The “foundation” is unquestionably found by Bulgakov in the simplicity of the single consubstantial divine nature, a simplicity that is paradoxically burgeoning with multiple determinate othernesses. But if Augustine can say to God that “You are the life of the life of my soul,” is it not clear that for him this same life is also “the life of the life” of the Godhead and of each of its Persons? And this life, as Aron elaborates in his paper on the divine Sophia, is “the force of God’s love overflowing beyond the limits of its own being to found being other than his own” (Bulgakov, 73).

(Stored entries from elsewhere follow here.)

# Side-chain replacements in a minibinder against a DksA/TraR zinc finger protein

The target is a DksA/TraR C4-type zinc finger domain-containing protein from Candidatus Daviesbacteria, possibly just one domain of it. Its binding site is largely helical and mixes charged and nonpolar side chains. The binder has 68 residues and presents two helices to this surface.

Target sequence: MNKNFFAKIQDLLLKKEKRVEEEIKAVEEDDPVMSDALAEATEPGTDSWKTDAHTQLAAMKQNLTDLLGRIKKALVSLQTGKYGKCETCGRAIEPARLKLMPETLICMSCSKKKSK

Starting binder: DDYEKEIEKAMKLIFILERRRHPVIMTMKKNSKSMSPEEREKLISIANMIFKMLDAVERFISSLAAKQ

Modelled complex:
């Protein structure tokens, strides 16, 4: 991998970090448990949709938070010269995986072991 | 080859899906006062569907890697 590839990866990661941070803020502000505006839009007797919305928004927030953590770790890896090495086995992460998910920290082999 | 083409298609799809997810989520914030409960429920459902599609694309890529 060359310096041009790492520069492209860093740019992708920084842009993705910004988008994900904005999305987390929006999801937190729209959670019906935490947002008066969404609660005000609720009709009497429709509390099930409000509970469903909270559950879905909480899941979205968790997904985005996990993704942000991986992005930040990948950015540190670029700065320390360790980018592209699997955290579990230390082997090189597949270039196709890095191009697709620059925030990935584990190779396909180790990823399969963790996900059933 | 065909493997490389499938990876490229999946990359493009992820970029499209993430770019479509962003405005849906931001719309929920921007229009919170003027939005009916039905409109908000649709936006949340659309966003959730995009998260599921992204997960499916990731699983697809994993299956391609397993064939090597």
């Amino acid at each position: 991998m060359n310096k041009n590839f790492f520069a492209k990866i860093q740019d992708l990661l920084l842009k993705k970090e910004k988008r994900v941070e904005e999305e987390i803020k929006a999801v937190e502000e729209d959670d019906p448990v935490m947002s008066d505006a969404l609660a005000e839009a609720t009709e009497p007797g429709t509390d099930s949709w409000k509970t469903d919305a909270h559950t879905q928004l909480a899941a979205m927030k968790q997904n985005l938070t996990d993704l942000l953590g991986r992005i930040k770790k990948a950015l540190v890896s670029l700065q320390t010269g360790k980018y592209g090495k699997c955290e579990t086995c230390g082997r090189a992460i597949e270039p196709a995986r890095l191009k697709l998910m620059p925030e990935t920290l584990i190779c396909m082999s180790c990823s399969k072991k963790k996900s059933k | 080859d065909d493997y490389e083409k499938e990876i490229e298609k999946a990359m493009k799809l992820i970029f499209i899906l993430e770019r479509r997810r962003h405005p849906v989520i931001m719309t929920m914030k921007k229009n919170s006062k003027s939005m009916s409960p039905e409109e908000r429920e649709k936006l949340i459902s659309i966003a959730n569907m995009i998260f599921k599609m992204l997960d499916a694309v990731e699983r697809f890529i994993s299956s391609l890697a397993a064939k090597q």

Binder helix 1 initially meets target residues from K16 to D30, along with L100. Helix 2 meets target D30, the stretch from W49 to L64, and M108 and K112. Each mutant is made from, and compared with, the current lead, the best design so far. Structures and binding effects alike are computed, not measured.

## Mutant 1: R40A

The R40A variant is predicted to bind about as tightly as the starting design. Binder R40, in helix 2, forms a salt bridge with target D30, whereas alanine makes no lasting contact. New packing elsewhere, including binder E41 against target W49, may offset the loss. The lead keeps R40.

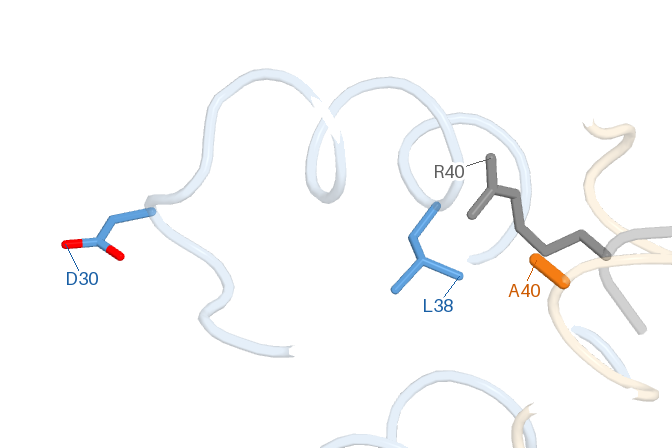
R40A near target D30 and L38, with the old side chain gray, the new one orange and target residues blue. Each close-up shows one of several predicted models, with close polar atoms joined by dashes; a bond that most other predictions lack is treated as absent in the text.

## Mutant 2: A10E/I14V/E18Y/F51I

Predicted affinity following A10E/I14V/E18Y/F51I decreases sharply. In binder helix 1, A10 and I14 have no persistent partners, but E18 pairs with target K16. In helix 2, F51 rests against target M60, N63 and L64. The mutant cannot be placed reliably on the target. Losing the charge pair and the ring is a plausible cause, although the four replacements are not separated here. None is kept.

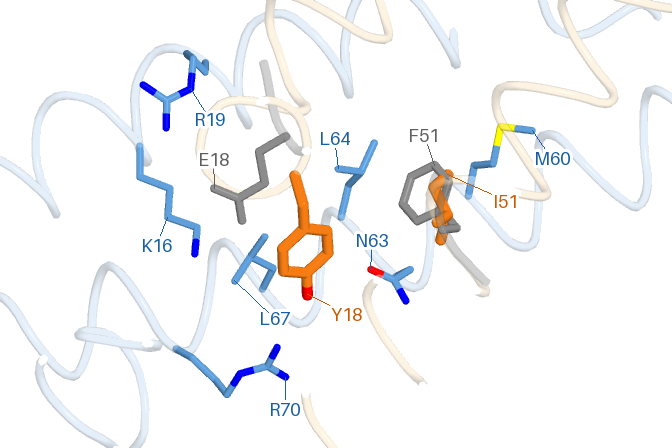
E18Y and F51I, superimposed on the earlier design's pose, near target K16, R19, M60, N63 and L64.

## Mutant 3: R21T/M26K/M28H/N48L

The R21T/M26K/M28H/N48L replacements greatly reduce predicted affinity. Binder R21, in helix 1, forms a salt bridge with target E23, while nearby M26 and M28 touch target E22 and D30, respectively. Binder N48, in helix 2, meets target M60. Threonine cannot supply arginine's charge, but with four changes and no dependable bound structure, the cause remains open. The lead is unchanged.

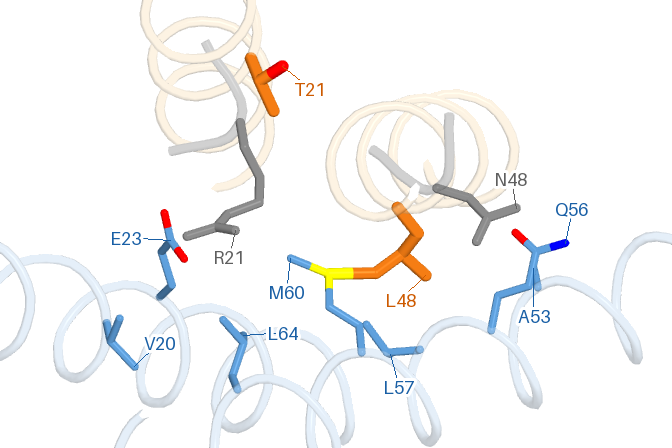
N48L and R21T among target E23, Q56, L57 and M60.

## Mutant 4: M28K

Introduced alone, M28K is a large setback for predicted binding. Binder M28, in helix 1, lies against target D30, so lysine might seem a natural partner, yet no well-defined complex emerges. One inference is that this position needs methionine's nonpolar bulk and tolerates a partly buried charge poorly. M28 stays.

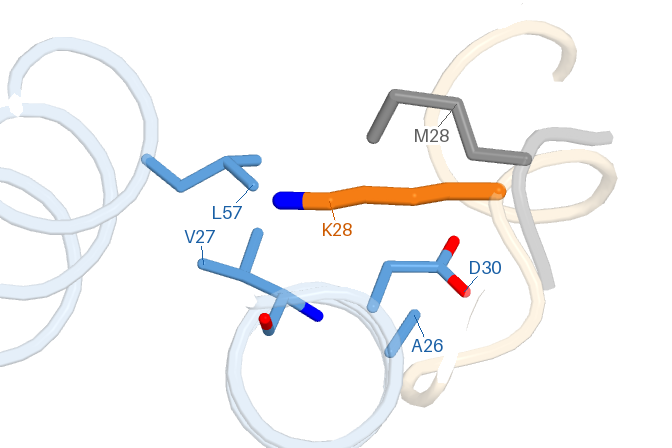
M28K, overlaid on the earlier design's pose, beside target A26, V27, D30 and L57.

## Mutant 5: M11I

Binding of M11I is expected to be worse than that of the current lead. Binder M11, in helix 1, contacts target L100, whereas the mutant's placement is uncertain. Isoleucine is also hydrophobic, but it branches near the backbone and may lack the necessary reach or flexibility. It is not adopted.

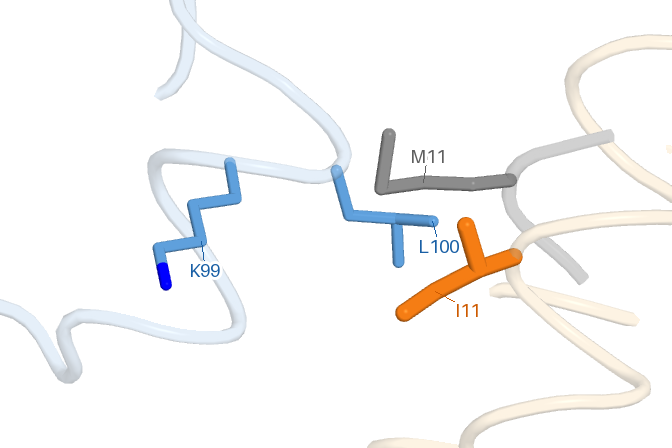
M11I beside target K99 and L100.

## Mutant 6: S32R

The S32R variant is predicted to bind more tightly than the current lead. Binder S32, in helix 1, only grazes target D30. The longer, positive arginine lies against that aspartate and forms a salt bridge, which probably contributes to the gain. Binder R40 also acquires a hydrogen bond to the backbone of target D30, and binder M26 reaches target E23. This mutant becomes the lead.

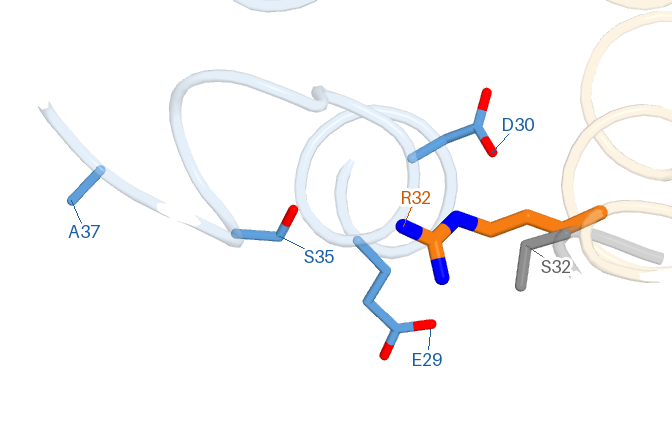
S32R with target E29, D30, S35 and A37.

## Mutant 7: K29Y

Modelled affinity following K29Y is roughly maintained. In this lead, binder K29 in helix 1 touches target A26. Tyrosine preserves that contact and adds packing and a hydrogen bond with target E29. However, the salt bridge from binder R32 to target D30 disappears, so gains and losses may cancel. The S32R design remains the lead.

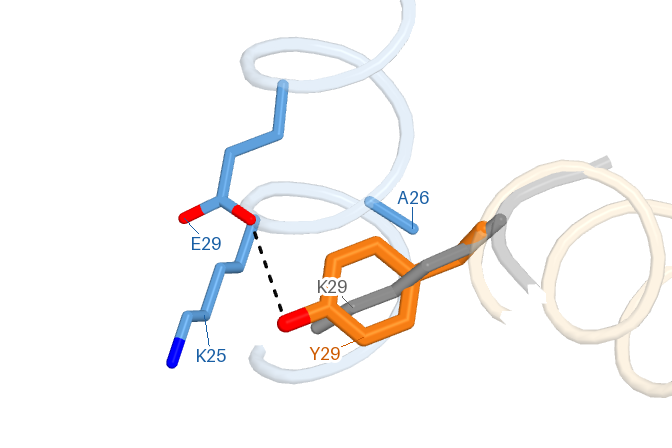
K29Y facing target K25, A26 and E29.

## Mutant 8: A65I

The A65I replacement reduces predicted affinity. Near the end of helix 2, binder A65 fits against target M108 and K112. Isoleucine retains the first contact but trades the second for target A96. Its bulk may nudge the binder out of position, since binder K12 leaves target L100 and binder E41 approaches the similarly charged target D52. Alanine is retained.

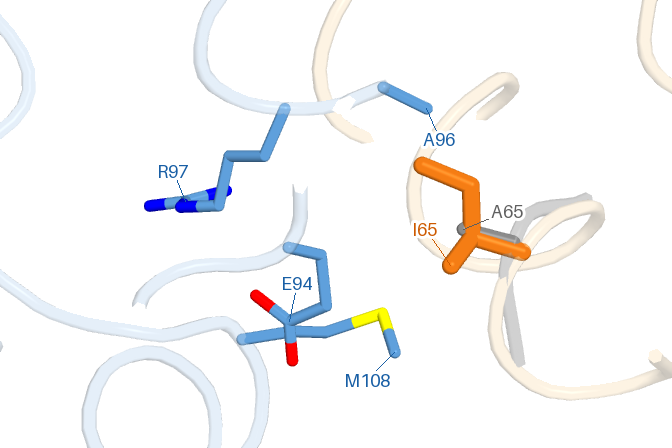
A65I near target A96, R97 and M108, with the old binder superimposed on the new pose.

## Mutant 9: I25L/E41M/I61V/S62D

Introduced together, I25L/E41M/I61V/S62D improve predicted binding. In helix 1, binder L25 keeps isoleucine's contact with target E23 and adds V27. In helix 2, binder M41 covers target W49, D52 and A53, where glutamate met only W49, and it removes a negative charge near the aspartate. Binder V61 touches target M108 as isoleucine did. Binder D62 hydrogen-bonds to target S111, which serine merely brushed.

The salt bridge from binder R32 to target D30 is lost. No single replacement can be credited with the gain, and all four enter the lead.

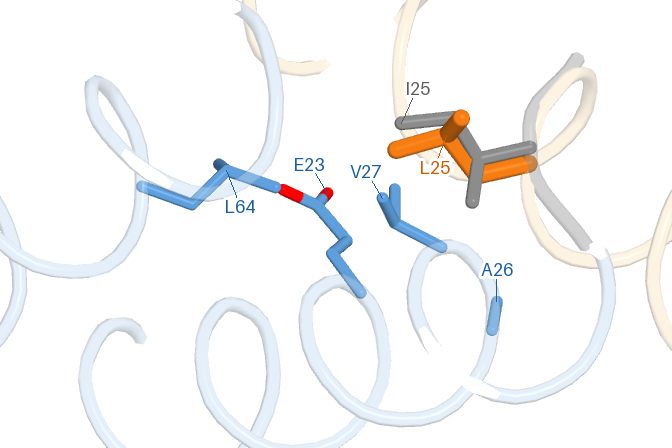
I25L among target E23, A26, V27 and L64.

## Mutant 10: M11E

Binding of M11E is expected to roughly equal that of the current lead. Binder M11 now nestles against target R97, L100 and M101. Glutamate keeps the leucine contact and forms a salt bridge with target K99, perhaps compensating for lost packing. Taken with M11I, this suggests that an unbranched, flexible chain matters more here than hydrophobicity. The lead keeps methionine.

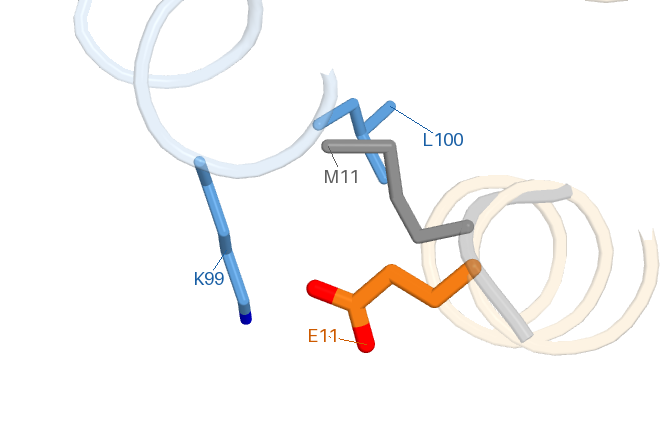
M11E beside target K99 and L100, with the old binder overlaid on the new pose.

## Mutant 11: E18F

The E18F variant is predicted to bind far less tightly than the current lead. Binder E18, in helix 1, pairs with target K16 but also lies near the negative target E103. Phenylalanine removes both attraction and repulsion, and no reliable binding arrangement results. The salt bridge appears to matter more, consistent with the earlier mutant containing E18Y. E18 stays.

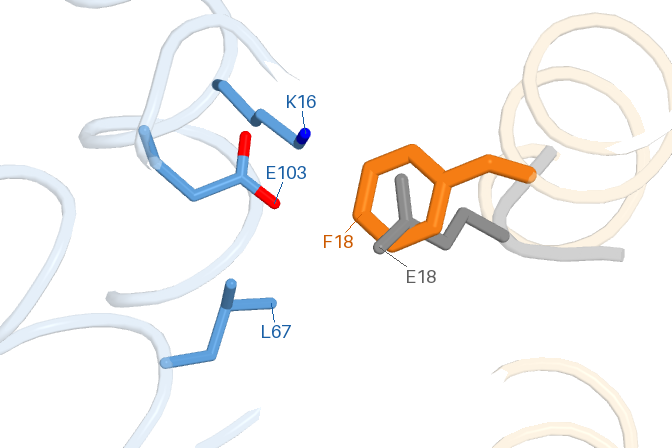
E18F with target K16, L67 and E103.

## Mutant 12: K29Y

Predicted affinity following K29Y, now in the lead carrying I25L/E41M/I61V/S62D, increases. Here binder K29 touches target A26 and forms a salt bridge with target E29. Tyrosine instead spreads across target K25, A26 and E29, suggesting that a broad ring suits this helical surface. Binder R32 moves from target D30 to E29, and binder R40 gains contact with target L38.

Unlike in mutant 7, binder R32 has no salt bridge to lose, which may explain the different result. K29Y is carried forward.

This consubstantiality, if I may call it thus — at once essential, formal, and dynamic — whether it is accommplishing the oneness of the creaturely with the divine Sophia, or of the Trinity with its own divinity, and of the human with the divine nature in Christ… this ultimate and original self-transforming-ness, this energy that is ever substantiating and instantiating itself, is also at work as the desirous divine-in-us that drives human nature (whether that of Bulgakov or that of Augustine) to send forth its hunting dogs, seeking on the mountain sides for the “divine prey,” for naked contact and for an ever more transfiguring union with the source of its own being, and the source of the being that it would become. (And, as Henry insists, for the “perfection” of that being it desires and wills to become. For in the end, will and potential are indeed distinct, but they are also mutually interrelated and sustaining of one another).

Well, it seems that Bulgakov has challenged us all, when he states that “humanism…up to its present remains pagan, whereas in truth it should be Christian.” He challenges us in his claim that “the true humanism has yet to appear” (142). But Joshua has led us into the complex web of Augustinian textuality that belongs to a Christian humanism that has already appeared….

So I wonder if I could now press Joshua, perhaps, to take a stand and declare himself more fully, as to whether or not he thinks that sophiology is alive and well in the West in the Renaissance, just as he has reminded us that it was in nineteenth century Germany? (Something he finessed most adroitlythe first time around, as I read him….)

And we have not even begun to consider Sophia in Thomistic theology, the theology which directly inspired Dante, of course, on the cusp of the early Renaissance. Dante dared to make the figure of Beatrice into the energizing fountain that maintains the comedic human journey to God, in this life and the next. But if there is a sophiology here, we must trace its distinctive motions here also back to Augustine, as well as to Aquinas, and of course, to Aristotle. For no matter how much its philosophical resources change over time, all of medieval and Renaissance theology remains, in its deep structures, profoundly faithful to the Christianity that Augustine envisioned as a love affair between God and the cosmos. And faithful also to that long Platonic tradition of liberal knowing (liberating knowing) that Joshua has invoked, in which knowledge and love are one.

So…Joshua?

2 Responses to “Bulgakov Blog Conference, Day 11”


  1. 1 Scott

    Can anyone give me a brief description of what ’sophiology’ studies? And, why suppose that Aquinas is the representative of scholastic theology, or even scholastic Augustinian theology? I guess it depends if we’re making a historical claim –as things stood in the 13th/14th centuries, or as things stand now. Aquinas for example, is not nearly as ‘Augustinian’ as e.g., Peter John Olivi. But hey– I guess it depends on which history book we’re reading. All scholars are dependent on other scholars, after all.

  2. 2 Scott

    Oh, wait. Nevermind, I’ve found the post with the goods.